>>

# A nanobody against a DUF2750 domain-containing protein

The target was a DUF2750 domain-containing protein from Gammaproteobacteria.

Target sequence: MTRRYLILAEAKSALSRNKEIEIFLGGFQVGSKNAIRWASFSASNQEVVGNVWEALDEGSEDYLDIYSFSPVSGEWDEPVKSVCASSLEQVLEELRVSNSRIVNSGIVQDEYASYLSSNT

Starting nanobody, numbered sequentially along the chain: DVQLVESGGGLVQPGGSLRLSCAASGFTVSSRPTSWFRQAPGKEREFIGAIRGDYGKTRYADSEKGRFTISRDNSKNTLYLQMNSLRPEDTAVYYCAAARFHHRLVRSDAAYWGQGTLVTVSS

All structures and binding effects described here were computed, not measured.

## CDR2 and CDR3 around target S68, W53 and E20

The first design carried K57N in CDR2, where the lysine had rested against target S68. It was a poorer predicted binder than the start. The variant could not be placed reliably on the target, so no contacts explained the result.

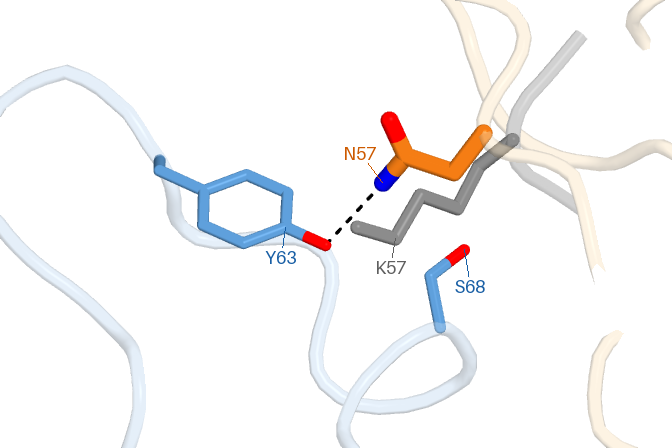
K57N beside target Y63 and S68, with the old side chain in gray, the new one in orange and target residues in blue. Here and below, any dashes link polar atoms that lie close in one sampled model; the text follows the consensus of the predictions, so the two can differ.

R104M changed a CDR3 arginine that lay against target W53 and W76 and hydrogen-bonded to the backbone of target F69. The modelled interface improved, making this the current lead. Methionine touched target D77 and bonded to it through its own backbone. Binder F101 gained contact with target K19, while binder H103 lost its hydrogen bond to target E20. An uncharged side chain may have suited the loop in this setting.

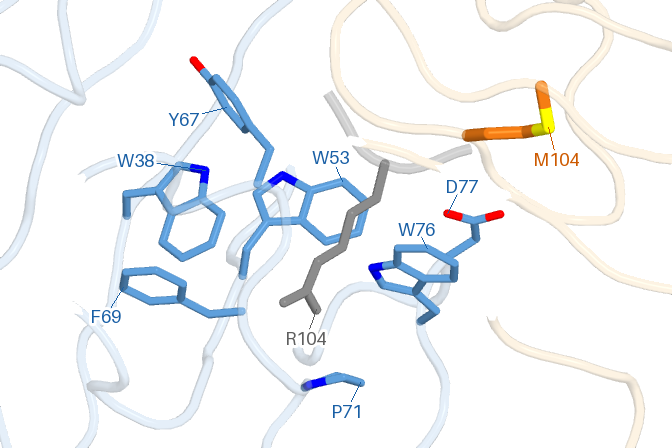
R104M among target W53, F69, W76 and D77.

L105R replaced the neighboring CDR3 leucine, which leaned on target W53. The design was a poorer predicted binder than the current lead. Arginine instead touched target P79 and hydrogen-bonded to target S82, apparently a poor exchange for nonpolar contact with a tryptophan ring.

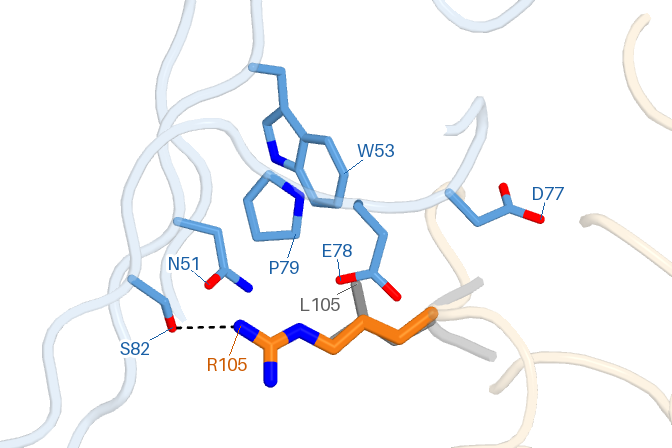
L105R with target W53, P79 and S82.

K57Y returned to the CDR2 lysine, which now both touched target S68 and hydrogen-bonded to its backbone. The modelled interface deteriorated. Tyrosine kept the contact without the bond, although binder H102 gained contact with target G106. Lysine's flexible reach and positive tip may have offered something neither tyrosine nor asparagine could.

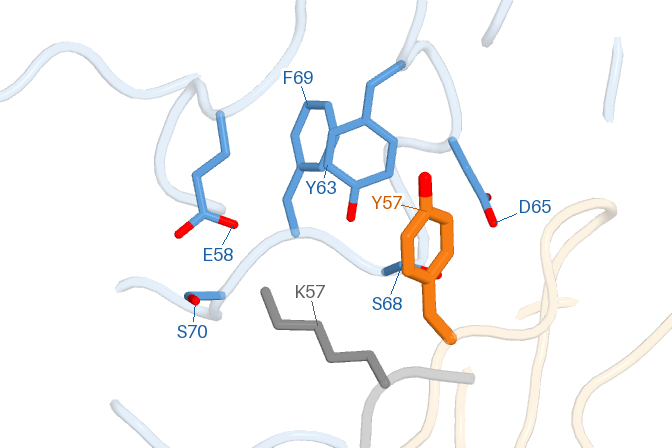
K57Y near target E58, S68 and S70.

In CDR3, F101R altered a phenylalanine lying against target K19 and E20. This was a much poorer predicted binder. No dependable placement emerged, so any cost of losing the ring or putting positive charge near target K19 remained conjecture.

<<

Task goal — Within the listing above, the lines from the one with "The first design" through the one with "K57N beside target" are to be given again word for word. Do not include pictures.

Task output —
The first design carried K57N in CDR2, where the lysine had rested against target S68. It was a poorer predicted binder than the start. The variant could not be placed reliably on the target, so no contacts explained the result.

K57N beside target Y63 and S68, with the old side chain in gray, the new one in orange and target residues in blue. Here and below, any dashes link polar atoms that lie close in one sampled model; the text follows the consensus of the predictions, so the two can differ.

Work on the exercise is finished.